Tabitha nodded grimly, always awkward and stilted while sharing personal information among strangers.
“Not me,” Frankie said. “This is how I looked right as things were getting good. This was an excellent time for me.”
“How so?” Tabitha asked, feeling more comfortable and at ease with Frankie than Olivia.
“Money was finally coming in - just a little, mind you,” Frankie said. “Work was good, and Becca was good. I was excited back then. We both were.”
“She was here then?” Olivia asked. “At ENH?”
“One of the originals,” Frankie said. “Which is why, I suppose, I saw less and less of her as time passed. She practically lived here, it seemed.”
“It’s consuming work,” Tabitha said and adjusted her grip around the sweat-covered handle of the makeshift EMP device.
“Consuming?” Frankie said. “Consuming is a choice. My work could have been consuming, but I still showed up for dinner most nights. I still fed the damn dogs.”
“Dogs?” Tabitha asked.
“We have — had, I guess - two dogs,” Frankie said. “Pomeranians. Little yipper dogs, but admittedly cute as hell. Guess how much a Pomeranian costs.”
“In 1986?” Olivia asked.
“Well, no, in the future, or well, it was just a few weeks ago,” Frankie said. “I still can’t figure out what to call the past we already experienced that is now apparently more than forty years from now.”
“The past is the past, no matter what your age was in it,” Tabitha said matter of factly. She brushed away something invisible from her pleated red dress. “Trust me on that.”
“So how much were they?” Olivia asked.
“Fifteen. Hundred. Dollars,” Frankie said, pausing for effect between each word. “Each.”
“Three thousand dollars for two dogs?” Tabitha said as if she’d just smelled spoilt milk. “You spent three thousand for two dogs?”
“Oh, not me,” Frankie said.
“It was Becca,” Tabitha said, the grimaced look still scrawled upon her tiny face.
“And guess who had to take care of them since Becca was always consumed, as you say?” Frankie said, repeatedly tapping his breastbone with his finger. “Right here.
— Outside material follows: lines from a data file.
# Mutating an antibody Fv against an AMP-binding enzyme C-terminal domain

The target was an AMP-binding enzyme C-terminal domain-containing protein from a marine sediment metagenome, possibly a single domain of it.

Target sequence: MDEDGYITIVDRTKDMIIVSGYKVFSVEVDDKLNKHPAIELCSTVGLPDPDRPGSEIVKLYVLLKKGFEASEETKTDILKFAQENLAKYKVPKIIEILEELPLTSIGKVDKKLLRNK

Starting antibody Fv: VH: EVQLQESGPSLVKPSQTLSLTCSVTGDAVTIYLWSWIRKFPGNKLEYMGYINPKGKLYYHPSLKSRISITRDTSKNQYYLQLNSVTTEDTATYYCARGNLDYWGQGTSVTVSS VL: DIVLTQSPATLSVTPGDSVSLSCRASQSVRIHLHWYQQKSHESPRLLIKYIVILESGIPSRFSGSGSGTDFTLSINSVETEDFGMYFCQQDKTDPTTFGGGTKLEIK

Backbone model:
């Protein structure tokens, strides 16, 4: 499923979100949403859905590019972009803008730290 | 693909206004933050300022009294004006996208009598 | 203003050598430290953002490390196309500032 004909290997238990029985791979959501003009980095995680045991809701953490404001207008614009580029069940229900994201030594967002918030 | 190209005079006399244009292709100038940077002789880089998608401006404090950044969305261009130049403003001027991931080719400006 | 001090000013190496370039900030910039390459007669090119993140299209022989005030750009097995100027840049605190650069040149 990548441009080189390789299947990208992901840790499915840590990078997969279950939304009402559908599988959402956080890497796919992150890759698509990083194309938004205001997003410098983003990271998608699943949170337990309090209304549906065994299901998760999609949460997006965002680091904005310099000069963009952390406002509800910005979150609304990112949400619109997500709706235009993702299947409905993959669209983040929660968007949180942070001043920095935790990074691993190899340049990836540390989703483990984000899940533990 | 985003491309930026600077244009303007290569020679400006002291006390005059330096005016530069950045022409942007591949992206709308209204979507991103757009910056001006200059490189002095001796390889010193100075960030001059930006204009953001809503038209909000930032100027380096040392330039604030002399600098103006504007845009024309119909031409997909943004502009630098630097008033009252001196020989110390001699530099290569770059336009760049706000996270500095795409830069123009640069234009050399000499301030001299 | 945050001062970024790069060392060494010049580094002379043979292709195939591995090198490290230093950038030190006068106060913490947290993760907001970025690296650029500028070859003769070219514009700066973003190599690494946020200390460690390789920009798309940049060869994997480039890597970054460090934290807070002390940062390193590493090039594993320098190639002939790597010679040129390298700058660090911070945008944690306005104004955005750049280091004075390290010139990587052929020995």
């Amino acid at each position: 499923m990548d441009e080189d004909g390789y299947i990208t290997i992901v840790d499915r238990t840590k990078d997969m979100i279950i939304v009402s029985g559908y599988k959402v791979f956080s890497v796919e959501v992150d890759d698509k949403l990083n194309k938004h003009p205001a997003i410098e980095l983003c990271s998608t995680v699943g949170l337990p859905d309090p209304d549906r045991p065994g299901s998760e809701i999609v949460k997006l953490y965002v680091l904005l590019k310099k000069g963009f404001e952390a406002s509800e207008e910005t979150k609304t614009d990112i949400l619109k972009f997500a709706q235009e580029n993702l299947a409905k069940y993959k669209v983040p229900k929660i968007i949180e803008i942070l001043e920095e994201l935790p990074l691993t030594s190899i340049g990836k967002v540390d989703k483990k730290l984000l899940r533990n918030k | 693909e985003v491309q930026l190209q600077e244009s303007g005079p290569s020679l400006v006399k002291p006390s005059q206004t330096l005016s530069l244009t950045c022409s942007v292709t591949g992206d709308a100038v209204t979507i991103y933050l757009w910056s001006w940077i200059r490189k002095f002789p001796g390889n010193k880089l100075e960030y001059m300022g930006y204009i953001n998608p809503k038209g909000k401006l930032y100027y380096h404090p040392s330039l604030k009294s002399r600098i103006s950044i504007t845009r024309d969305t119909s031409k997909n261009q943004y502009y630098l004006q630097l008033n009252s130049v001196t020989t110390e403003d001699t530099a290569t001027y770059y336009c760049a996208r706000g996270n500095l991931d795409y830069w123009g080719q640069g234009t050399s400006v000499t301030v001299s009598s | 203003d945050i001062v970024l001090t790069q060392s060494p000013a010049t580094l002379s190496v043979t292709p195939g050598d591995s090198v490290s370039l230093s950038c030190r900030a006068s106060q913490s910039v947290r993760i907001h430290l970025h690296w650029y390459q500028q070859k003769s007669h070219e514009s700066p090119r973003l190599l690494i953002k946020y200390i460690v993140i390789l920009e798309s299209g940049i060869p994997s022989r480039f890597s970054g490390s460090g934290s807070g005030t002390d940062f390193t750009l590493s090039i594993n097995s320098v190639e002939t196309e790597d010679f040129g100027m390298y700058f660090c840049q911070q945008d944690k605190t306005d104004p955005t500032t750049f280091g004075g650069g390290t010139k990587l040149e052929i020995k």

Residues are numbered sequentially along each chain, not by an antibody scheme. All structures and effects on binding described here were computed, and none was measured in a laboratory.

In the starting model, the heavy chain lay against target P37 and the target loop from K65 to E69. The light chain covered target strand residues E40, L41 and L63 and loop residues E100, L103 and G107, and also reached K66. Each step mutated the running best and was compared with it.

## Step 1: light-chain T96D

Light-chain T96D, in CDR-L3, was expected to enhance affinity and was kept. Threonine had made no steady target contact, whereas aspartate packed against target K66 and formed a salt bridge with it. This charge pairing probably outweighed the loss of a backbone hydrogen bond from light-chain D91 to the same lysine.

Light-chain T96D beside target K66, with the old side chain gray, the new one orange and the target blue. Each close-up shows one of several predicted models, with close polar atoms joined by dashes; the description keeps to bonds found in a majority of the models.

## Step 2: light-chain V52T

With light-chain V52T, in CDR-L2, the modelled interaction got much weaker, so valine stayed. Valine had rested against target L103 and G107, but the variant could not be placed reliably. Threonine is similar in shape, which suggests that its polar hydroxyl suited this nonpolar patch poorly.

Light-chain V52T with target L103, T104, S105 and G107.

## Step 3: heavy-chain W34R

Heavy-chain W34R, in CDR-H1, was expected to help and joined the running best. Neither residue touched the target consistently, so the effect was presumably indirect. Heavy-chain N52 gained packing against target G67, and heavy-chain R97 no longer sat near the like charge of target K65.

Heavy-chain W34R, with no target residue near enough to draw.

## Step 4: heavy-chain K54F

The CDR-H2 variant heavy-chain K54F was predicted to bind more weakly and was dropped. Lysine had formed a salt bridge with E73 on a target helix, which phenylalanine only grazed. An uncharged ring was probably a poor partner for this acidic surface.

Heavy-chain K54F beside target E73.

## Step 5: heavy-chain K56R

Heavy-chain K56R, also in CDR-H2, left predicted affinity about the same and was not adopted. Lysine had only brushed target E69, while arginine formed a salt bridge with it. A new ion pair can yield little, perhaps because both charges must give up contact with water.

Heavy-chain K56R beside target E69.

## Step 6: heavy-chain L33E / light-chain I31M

This guy.”
“What about you?” Olivia asked Tabitha. “Were you married before all this? I assume you were living with your parents back in 1986. Where are they now?”
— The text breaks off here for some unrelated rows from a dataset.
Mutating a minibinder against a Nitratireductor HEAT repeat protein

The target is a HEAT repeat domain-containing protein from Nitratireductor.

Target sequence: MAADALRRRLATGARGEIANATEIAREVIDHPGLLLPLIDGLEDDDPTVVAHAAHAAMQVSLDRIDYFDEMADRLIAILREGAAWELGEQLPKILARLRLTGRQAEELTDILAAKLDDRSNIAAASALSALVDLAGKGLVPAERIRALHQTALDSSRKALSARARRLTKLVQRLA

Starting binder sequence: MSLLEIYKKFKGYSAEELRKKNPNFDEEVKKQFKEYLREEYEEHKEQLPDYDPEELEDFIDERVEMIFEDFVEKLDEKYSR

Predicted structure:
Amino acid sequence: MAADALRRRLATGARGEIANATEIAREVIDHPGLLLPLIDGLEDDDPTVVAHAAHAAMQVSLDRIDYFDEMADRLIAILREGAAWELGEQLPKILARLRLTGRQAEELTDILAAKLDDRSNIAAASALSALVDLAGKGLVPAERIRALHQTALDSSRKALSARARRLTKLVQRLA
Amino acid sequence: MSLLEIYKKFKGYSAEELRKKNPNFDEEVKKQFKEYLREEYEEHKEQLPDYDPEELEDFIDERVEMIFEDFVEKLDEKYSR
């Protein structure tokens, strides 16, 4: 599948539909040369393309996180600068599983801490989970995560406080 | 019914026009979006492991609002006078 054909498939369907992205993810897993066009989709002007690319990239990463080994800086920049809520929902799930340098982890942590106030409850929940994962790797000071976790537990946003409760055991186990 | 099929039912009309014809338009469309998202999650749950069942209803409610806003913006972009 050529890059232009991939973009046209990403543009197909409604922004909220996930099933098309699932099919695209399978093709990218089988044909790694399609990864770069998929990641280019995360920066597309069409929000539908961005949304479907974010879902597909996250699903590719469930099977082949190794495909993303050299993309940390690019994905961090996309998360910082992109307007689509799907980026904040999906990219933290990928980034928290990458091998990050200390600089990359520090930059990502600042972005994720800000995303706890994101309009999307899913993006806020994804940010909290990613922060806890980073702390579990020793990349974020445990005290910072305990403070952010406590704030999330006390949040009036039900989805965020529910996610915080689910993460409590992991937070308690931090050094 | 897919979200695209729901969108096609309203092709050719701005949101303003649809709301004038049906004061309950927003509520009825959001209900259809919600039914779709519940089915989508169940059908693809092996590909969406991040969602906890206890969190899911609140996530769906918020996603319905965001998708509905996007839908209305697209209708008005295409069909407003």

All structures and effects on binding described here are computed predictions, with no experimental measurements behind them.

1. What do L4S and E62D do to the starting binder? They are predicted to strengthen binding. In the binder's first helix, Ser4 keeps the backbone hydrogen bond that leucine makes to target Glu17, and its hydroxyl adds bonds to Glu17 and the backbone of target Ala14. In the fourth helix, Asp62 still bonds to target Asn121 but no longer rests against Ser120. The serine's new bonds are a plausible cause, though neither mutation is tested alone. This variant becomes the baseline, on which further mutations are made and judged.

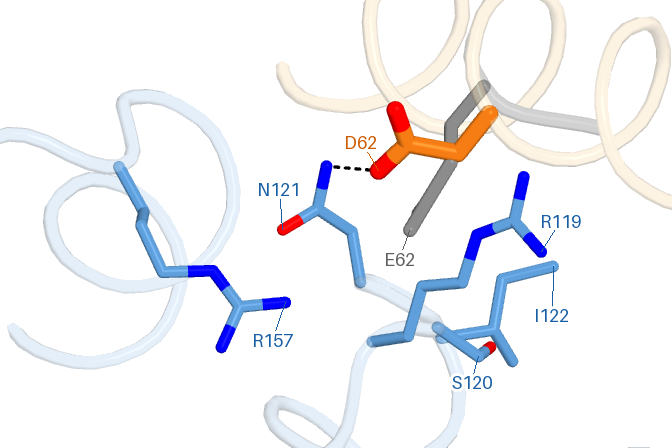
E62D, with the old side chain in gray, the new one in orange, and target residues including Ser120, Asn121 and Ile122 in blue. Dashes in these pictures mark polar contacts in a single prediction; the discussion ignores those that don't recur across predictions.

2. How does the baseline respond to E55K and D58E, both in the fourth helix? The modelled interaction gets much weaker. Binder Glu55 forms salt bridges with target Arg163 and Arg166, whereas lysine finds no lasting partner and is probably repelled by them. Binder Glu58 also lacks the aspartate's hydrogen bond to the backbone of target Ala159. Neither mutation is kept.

“It’s just me,” Tabitha said.
“But your parents?” Olivia pressed.
“They’re fine now,” Tabitha said. She pursed her lips in silent response to Olivia’s questions, lulling their conversation to a temporary halt as they made their way through another set of white double doors and the length of one more corridor before Tabitha finally said, “We’re almost there.”
They passed another bank of offices before finally reaching the heavy metal fire door at the end of the corridor.
“I don’t remember this door,” Frankie said. “I swear. Whenever I think I know where we are, I get turned around again.”
As he said these words, the door unexpectedly swung open before them from the other side, and in walked a ghost.
1.
“We have — had, I guess - two dogs,”…
Mismatched dashes.
2.
“And guess who had to take care of them since Becca was always consumed, as you say?” Frankie said,…
I would put a comma in place of the question mark. This seems to me to be a statement rather than a question. (I don’t hear a rise in intonation at the end, as a question mark would indicate.)